Forgive the metaphors; I’ve been reading Tom Robbins.
It’s with the above in mind that I’ve abstained from delving into too much detail about the other 24 or so American kids on this trip, with whom said trip is becoming increasingly entangled. Maybe you remember reading about some of these kids that live in the Studentenheim, spectors named Jennifer and Anthony, perhaps the occasional Big Mike or Amelia? For some reason, I’m suddenly overcome with the desire – nay, complusion – to record my take on these storied individuals with as much candor and wit as federal regulations will allow. Finally, you will know the people with whom I share this little city. You will be getting, however, the edited-for-television version. To wit: if someone does more drugs (variety and quantity) every day than an entire Phish concert crowd, I might overlook this fact should their grandmother read my description; and if someone has all the charm and personal magnetism of a sea urchin with dyphtheria, they might be “just an acquaintance” or “a real friendly guy” instead of a more accurative but pejorative phrase. To the dorm kids about to be placed in my crosshairs: please, please don’t hate me. At least not until we’re back in Seattle and I don’t see you every day.

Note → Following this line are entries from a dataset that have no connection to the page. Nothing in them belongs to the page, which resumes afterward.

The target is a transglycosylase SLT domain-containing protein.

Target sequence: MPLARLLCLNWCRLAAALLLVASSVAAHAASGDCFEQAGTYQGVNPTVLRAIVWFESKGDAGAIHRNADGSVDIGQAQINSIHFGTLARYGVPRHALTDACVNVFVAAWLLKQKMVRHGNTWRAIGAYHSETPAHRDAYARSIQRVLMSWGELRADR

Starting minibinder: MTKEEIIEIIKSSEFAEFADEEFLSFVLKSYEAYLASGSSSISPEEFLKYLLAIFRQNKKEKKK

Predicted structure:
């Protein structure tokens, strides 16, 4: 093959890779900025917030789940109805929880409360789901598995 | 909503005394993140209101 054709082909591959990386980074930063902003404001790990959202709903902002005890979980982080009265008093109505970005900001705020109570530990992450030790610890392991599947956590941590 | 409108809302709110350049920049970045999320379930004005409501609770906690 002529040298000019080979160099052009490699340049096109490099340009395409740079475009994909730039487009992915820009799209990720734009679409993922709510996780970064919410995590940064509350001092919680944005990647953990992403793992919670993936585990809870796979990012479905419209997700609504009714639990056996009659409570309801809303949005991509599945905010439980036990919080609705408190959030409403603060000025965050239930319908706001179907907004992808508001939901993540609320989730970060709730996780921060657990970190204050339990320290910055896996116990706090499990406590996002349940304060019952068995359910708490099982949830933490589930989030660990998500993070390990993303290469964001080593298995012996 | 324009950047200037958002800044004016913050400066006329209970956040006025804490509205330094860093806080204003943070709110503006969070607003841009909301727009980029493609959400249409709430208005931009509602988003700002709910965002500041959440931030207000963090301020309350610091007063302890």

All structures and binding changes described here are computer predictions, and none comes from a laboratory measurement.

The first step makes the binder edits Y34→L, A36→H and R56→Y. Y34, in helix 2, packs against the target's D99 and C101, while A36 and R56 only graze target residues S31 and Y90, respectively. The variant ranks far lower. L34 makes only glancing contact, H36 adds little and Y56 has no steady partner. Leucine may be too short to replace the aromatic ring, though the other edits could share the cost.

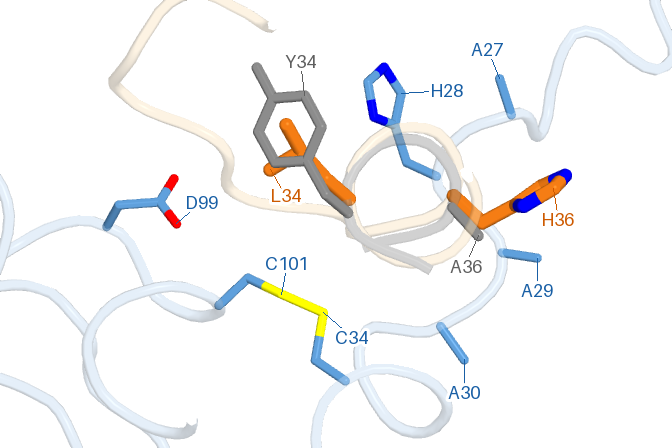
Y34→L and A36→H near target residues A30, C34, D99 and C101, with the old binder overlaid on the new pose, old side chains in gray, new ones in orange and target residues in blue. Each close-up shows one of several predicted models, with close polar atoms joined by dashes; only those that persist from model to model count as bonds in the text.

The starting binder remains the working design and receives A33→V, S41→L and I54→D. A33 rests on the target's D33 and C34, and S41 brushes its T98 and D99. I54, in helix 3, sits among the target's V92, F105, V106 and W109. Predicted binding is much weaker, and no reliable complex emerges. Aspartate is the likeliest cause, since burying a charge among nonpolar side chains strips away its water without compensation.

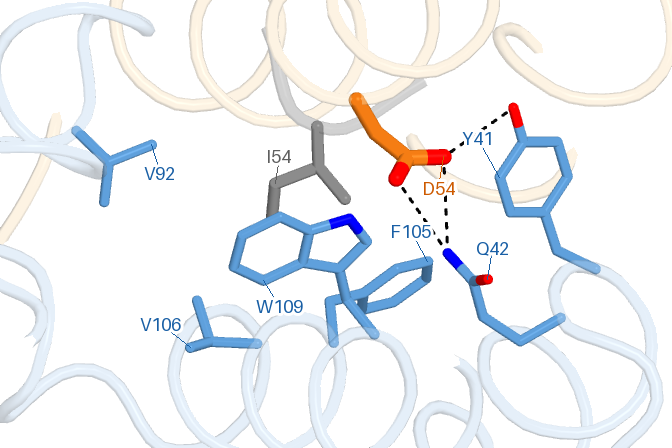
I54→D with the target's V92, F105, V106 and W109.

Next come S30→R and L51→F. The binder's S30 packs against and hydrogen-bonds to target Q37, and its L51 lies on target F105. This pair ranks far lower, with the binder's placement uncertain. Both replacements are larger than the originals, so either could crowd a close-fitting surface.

Remember, it’s all in fun. And for crap’s sake, don’t feel bad about being left out. Did you even read the above diatribe?
Jennifer, aka Jenn, aka Jenny: When I met Jennifer during my first week in Vienna, I asked her if she preferred to be called “Jennifer” or “Jenn” (no one likes being called “Jenny”), and she answered “Yes.” This is Jennifer in a nutshell. The girl who has no preference over which version of her name people use is likewise agreeable in nearly every plan and situation imaginable. Jennifer is 27, by far the oldest person in the Spring in Vienna crew. She has travelled the world several times over and, simply put, it shows. When Kelly tagged along on a vineyard field trip with the dorm kids, she noticed an interesting social dynamic in which Jennifer played a still more interesting role: all the rest of the kids walked in little cliques which kept basically to themselves, but Jennifer moved from clique to clique, socializing with everyone without preference. This is at once one of Jennifer’s most endearing and infuriating characteristics: she always has a few kind words for you – and everyone else. She belongs to everyone and no one. She is clearly used to getting to know people quickly and to befriend equally quickly, regardless of the people around and how worthy of her friendship she might secretly consider them to be. Jennifer is beautiful and intelligent and interesting and remarkable in any number of other ways – if I hadn’t already ruled out the possibility of my falling in love with her for the above reasons and others, I would be very worried about it. As it is, we have what I consider a fairly solid friendship, which was unexpected but hardly unwelcome. She’s easy to talk to for hours at a time about most anything, which is nice when I want to do that with someone other than Kelly for once.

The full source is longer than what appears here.